- _Assignment_
Go through the entries below and tally the lines containing the string "bonded"; report only the tally.

Records from a collection:
::::::::
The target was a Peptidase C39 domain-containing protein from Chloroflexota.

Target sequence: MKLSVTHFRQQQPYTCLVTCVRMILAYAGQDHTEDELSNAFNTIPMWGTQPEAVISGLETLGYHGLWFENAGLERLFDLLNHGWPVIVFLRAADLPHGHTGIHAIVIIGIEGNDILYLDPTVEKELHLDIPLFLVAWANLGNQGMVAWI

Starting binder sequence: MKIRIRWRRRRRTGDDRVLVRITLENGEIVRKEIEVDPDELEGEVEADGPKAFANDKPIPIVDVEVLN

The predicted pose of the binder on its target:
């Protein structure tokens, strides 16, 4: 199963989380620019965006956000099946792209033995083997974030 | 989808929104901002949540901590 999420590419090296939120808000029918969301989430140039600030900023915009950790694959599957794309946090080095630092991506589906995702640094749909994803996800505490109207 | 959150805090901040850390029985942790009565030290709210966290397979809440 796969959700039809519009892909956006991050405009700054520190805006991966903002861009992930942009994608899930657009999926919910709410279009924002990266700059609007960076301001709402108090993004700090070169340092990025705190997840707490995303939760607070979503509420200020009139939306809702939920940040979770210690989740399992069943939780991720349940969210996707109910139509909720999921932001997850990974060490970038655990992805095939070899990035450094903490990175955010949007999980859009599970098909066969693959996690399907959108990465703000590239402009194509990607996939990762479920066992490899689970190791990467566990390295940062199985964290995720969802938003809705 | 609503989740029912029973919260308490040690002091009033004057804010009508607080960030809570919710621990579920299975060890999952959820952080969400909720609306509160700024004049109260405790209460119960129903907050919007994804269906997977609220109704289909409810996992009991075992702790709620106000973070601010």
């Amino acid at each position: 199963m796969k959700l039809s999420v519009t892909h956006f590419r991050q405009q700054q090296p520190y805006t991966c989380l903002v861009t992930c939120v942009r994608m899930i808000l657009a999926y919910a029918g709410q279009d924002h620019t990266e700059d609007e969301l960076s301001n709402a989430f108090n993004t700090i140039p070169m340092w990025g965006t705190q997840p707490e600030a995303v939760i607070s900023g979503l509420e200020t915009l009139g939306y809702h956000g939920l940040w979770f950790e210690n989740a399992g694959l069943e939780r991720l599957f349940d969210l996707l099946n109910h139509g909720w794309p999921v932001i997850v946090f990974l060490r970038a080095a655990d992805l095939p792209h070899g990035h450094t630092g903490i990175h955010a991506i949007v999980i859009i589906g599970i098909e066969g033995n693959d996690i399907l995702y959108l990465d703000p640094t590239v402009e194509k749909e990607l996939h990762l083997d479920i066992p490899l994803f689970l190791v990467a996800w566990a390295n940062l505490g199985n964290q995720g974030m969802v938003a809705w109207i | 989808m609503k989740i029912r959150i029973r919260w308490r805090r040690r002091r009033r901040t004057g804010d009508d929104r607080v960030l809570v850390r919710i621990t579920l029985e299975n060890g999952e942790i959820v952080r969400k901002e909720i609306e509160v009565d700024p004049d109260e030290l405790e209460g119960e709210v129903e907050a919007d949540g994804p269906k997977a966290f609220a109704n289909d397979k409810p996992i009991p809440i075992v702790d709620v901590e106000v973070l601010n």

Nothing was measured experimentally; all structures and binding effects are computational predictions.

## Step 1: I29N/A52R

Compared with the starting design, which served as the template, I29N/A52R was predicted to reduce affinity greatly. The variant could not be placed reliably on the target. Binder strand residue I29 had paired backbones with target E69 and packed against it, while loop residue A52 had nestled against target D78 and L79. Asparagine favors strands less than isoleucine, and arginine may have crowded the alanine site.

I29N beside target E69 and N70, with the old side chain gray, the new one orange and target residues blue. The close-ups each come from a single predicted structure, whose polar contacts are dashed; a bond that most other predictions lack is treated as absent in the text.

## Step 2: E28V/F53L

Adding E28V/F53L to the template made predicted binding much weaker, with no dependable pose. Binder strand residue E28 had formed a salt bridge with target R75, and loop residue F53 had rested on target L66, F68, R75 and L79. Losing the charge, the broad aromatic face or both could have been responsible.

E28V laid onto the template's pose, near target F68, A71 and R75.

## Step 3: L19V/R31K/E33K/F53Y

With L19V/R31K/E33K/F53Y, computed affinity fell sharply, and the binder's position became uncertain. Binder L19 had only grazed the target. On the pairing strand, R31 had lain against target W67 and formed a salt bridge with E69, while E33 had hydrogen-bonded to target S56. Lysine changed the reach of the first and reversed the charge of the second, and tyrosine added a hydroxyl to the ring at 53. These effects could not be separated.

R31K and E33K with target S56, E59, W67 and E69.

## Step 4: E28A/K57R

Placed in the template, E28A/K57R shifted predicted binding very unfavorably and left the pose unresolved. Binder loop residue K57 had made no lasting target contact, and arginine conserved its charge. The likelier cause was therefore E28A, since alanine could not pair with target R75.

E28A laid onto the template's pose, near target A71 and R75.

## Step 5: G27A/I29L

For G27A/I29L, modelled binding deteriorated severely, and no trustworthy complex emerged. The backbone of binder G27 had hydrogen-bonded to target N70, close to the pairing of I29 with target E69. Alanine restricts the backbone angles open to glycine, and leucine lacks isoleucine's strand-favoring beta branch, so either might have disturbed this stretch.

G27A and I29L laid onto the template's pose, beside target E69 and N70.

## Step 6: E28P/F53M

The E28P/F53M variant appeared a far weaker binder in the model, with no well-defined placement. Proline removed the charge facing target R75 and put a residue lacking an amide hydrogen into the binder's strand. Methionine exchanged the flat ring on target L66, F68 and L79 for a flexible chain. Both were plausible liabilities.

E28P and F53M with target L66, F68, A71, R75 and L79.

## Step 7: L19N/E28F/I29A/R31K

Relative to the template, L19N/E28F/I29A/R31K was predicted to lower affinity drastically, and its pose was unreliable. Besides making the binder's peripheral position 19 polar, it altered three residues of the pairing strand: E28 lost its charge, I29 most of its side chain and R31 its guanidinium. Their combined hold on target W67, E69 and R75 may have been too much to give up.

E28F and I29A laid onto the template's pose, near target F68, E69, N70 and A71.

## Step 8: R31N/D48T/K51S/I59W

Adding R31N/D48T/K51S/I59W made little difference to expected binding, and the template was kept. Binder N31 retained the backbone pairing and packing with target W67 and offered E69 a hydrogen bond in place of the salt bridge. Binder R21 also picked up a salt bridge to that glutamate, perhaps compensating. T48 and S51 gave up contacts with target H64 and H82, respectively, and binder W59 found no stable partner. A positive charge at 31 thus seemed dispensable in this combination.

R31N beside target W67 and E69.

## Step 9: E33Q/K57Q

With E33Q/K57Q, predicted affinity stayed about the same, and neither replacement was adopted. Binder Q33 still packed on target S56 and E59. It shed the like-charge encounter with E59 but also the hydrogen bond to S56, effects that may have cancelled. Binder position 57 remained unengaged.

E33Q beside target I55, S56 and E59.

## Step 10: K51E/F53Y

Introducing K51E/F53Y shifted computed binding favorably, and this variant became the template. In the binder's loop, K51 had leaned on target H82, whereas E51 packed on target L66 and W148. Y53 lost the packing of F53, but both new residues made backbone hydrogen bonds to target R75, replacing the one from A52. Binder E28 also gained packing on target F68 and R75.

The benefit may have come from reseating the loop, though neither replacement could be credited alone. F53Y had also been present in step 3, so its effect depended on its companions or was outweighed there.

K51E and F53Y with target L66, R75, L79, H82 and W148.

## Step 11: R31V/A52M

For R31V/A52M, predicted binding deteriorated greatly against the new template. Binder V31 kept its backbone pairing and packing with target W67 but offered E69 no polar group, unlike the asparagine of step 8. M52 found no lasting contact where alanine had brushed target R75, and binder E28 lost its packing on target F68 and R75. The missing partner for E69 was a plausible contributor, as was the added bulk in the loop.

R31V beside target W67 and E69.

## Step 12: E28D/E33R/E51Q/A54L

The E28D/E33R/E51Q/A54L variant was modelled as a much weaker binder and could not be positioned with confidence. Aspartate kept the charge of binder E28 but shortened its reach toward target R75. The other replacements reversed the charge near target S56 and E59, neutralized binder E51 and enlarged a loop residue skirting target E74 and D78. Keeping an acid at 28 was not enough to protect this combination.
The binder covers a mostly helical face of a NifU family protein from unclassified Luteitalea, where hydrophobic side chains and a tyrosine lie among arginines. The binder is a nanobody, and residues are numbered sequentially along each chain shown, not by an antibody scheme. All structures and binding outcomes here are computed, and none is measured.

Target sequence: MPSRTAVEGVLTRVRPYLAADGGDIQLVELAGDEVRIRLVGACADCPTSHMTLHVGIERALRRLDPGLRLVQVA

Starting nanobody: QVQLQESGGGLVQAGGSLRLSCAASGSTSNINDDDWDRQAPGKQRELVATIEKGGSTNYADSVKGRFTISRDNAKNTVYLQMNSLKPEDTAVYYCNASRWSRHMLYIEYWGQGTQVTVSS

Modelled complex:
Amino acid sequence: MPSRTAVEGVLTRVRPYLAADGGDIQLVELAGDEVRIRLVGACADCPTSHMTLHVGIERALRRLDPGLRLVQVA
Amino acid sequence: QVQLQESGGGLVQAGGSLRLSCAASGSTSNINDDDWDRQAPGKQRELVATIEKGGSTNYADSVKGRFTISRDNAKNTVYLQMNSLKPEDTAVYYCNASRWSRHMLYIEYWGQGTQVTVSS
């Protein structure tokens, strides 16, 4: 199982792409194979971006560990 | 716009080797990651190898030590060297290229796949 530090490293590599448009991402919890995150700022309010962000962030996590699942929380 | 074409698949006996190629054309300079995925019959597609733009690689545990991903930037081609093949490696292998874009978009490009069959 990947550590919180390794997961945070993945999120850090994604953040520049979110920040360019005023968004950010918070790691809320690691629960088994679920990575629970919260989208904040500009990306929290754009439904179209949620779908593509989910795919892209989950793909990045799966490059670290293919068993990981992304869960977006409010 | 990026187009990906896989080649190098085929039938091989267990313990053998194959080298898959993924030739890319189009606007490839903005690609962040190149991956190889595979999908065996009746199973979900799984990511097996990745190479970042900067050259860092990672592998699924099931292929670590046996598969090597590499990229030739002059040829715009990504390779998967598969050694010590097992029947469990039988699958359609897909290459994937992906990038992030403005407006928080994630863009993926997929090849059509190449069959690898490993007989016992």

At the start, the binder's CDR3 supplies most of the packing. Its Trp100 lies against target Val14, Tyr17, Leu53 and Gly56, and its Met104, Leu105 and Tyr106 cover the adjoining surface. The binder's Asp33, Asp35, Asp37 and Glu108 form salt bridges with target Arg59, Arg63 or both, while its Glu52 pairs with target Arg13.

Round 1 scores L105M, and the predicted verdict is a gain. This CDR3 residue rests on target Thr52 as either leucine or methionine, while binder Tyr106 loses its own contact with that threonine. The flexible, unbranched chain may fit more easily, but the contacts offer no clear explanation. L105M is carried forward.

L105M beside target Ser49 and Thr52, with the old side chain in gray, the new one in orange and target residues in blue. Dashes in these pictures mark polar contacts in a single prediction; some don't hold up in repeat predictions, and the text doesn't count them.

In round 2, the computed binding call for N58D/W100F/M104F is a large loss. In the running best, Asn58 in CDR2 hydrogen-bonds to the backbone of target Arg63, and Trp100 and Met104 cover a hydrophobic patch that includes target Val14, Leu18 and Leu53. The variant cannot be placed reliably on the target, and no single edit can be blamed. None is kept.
::::::::
- _Output below_
2